Having reached the conclusion that it was proper to submit the cause to the jury, it becomes necessary to consider errors assigned, and particularly the alleged error in an instruction granted the appellee reading as follows: "The court instructs the jury that if you believe from a preponderance of the evidence in this case that the defendant O'Bryant knew of the imprisonment of the plaintiff, upon a false and malicious charge made and sworn to by the defendant, if false and malicious, and that the defendant offered to withdraw the charges upon the payment to them, either by the plaintiff or his agents, of a certain sum of money alleged by the said defendant to be due and owing to him by the plaintiff, and for which the plaintiff was then in prison, your verdict should be for the plaintiff."
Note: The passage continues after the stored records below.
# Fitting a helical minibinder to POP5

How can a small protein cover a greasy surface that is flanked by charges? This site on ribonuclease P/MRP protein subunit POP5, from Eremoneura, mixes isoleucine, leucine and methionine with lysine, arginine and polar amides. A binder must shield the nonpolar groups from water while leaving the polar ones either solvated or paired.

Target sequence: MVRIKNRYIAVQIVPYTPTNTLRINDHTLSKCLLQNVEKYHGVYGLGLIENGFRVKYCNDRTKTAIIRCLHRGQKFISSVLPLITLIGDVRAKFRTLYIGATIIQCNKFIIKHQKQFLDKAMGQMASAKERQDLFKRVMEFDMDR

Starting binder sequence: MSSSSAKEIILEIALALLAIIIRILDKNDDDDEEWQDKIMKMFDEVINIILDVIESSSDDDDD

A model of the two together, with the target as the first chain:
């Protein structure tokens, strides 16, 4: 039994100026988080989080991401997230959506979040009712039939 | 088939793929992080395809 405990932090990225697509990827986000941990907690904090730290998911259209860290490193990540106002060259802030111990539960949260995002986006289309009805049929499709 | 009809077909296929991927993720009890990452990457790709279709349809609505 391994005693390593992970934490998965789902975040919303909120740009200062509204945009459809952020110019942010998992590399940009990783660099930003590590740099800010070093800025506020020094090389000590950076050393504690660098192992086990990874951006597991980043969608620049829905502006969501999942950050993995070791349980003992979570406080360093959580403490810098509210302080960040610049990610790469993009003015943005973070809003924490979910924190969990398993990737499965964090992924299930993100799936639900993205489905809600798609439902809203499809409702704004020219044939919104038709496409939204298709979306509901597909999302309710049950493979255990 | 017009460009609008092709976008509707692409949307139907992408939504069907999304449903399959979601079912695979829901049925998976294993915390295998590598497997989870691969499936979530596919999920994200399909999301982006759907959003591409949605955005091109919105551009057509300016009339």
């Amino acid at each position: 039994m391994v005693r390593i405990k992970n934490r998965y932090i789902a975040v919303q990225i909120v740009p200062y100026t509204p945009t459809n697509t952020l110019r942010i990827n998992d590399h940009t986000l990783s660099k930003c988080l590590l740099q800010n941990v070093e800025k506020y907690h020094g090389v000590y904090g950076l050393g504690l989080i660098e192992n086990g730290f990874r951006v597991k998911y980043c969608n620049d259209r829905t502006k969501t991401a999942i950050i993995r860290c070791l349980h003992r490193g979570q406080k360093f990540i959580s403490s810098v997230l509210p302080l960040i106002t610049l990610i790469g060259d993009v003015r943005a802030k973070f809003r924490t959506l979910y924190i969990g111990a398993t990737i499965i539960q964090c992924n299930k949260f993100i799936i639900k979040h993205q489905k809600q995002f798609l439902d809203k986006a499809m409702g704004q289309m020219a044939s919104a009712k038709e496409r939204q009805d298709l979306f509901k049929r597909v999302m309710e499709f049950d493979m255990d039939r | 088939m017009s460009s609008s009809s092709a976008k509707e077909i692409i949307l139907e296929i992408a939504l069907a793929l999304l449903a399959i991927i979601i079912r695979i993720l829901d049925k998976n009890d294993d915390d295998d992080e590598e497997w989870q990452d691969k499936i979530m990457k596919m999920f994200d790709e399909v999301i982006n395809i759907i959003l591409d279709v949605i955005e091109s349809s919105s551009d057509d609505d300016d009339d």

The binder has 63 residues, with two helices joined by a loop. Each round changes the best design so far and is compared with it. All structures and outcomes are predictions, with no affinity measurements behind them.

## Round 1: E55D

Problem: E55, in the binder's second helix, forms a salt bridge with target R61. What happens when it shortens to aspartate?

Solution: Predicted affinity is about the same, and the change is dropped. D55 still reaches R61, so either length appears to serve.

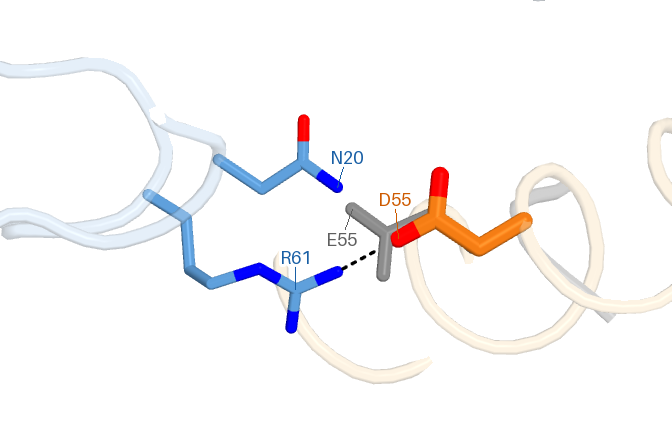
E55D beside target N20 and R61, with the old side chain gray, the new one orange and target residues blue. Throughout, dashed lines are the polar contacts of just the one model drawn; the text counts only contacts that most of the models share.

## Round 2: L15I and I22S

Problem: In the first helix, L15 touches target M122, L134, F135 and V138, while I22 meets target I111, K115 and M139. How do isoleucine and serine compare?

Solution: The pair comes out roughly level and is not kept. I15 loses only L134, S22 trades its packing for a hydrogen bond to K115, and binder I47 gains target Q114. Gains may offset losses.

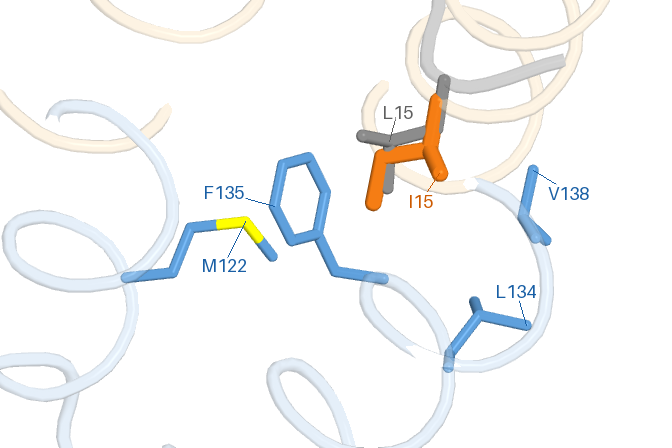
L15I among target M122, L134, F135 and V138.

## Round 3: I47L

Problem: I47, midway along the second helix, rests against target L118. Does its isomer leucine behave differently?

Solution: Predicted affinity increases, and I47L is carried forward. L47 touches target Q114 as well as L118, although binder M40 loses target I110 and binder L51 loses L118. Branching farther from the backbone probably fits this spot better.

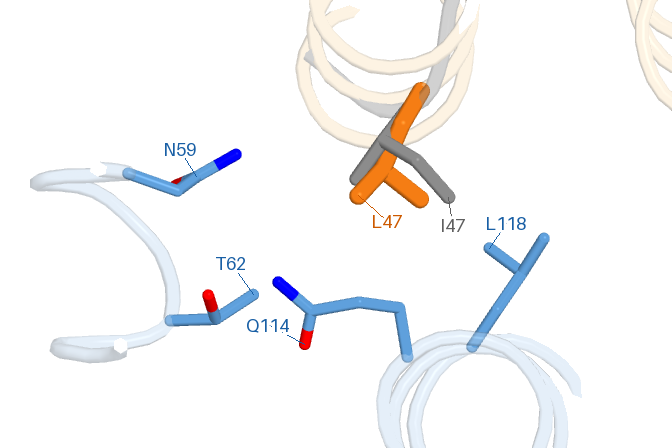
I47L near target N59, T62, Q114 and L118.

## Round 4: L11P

Upon the evidence in this record, we think this instruction was erroneous and prejudicial. There is no evidence that the appellant or his wife made any offer to withdraw the charge against appellee upon the payment to them of a sum of money. Certain questions were asked Mrs. W.J. O'Bryant seeking to show that such an offer was made by her in the presence of the appellant, but she emphatically denied that any such offer was made. There was no further evidence bearing upon the point, and therefore there was nothing upon which to base the instruction. We find no reversible error in the other assignments, but, for the error in granting this instruction, we are of the opinion that the judgment of the court below should be reversed, and the cause remanded.
Suggestion of error sustained, judgment reversed, and cause remanded.